**Task description:**
Only the lines from the beginning of the data below through the line containing "Predicted complex (target, then" belong in the response, each copied exactly.

[Records from a dataset]
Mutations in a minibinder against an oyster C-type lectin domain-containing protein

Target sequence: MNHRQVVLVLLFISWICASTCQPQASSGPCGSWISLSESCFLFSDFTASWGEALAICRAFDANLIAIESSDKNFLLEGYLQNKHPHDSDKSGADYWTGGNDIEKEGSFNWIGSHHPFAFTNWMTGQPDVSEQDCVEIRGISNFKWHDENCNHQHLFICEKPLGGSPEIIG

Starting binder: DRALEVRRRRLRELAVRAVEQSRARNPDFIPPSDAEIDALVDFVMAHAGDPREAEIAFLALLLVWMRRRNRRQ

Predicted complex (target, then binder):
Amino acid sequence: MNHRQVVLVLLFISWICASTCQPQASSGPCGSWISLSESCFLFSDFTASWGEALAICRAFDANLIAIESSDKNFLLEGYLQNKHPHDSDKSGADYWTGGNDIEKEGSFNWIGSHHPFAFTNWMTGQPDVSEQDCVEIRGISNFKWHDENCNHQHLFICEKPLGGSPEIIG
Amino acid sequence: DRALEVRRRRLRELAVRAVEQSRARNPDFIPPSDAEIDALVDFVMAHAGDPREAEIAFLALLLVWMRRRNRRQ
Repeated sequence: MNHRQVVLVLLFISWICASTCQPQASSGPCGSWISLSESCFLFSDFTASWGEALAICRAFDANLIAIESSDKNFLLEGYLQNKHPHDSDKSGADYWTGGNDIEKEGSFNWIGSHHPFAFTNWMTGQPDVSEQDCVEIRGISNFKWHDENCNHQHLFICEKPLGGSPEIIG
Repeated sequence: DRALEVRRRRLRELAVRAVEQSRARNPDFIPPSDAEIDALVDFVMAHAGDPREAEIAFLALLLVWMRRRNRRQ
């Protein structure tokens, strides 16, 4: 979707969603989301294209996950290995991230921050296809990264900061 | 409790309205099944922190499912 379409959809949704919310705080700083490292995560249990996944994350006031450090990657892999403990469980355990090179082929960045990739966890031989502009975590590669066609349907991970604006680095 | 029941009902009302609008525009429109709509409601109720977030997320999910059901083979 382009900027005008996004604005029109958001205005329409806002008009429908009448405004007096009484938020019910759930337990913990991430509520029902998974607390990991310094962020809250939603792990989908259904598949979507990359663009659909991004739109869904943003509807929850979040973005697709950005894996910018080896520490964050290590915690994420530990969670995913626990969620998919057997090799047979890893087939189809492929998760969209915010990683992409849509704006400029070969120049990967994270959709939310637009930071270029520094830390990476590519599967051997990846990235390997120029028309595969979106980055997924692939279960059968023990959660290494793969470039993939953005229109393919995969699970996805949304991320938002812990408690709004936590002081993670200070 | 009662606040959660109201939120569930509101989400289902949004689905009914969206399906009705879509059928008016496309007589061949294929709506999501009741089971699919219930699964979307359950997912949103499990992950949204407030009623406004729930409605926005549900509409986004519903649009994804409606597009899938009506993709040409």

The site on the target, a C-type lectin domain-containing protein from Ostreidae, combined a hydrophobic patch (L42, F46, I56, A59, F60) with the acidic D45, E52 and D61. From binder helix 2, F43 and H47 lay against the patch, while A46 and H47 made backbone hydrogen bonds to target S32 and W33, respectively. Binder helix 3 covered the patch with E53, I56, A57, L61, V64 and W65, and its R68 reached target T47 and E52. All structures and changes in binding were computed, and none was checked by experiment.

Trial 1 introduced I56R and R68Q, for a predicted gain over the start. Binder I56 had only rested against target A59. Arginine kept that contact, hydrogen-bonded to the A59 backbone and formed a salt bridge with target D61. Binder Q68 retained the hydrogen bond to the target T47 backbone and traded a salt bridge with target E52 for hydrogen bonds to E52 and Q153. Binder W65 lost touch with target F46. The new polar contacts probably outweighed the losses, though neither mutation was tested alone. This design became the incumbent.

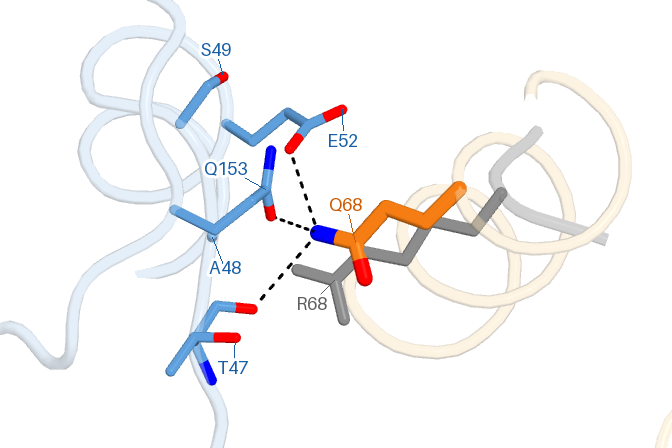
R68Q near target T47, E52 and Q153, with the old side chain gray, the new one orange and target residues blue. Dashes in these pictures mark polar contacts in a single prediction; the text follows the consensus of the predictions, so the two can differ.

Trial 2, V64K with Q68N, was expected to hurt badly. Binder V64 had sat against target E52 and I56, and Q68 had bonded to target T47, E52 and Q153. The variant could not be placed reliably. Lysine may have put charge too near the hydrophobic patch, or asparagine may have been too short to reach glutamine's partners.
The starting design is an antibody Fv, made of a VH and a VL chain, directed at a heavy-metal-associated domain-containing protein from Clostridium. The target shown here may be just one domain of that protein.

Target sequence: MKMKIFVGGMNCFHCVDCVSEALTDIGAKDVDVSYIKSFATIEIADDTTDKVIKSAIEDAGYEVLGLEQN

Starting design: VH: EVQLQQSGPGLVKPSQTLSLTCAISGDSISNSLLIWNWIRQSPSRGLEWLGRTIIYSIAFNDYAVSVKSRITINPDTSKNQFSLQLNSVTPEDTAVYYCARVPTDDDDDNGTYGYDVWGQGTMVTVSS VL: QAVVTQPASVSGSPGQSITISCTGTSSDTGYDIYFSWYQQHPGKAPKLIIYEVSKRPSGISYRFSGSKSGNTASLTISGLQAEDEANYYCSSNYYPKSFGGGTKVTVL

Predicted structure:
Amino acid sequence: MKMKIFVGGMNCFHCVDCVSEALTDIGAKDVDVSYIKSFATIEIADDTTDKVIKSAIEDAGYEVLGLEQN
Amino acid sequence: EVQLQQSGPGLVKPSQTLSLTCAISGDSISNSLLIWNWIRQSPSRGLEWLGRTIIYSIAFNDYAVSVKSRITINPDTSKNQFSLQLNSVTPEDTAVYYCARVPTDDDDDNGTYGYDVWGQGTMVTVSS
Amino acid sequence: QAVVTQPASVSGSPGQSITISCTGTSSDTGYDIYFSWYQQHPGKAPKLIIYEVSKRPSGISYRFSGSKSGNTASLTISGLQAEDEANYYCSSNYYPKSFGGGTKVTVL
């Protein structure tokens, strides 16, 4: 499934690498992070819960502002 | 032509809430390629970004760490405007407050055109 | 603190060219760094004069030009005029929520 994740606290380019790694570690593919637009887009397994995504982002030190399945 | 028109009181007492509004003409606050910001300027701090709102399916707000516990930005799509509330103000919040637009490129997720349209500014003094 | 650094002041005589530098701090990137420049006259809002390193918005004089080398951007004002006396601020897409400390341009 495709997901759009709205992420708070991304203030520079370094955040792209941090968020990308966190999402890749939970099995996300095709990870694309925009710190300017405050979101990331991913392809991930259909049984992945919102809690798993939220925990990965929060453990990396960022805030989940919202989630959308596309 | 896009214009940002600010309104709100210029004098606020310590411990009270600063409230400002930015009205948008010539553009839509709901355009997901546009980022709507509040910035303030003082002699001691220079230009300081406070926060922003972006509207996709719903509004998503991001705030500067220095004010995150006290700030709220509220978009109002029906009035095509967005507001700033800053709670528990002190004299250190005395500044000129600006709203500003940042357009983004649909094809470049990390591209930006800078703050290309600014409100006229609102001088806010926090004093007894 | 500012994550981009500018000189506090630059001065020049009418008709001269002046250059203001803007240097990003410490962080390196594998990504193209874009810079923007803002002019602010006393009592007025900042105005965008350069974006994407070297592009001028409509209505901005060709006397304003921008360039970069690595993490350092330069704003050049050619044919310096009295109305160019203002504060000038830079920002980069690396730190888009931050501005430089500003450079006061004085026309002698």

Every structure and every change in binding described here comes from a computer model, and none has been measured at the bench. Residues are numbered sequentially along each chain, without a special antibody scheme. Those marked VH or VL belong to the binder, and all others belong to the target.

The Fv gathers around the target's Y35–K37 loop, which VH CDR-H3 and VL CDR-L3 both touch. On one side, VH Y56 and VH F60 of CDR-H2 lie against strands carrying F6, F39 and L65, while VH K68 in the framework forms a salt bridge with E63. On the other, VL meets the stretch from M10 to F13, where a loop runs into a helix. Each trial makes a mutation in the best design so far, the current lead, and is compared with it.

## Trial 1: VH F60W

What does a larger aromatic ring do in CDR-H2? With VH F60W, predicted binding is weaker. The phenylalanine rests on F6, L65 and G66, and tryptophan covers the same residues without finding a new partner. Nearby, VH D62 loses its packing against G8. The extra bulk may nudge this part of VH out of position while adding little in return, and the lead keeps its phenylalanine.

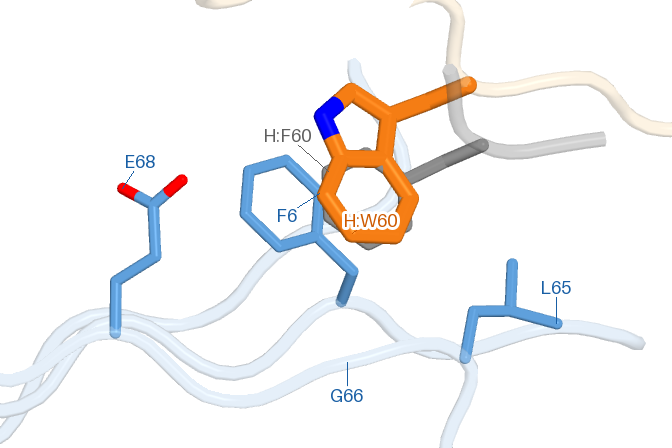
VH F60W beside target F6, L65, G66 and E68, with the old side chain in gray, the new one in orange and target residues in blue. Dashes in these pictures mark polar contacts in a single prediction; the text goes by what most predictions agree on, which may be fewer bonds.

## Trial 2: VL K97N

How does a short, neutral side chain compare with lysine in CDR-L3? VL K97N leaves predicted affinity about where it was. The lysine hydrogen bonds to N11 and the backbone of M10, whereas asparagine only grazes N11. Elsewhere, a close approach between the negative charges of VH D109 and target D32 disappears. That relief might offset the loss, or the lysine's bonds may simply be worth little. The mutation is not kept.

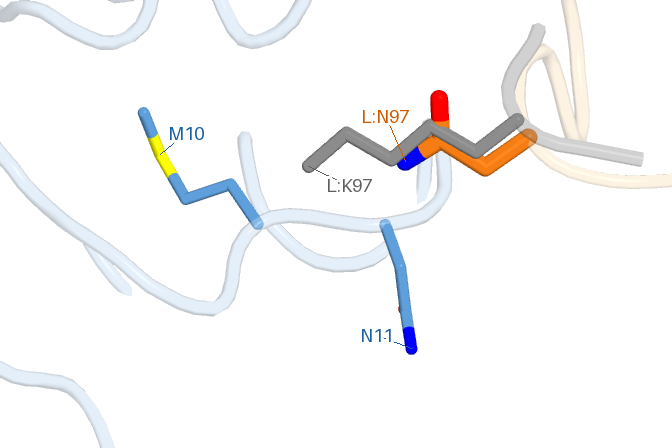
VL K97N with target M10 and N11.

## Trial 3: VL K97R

**Expected output:**
Mutations in a minibinder against an oyster C-type lectin domain-containing protein

Target sequence: MNHRQVVLVLLFISWICASTCQPQASSGPCGSWISLSESCFLFSDFTASWGEALAICRAFDANLIAIESSDKNFLLEGYLQNKHPHDSDKSGADYWTGGNDIEKEGSFNWIGSHHPFAFTNWMTGQPDVSEQDCVEIRGISNFKWHDENCNHQHLFICEKPLGGSPEIIG

Starting binder: DRALEVRRRRLRELAVRAVEQSRARNPDFIPPSDAEIDALVDFVMAHAGDPREAEIAFLALLLVWMRRRNRRQ

Predicted complex (target, then binder):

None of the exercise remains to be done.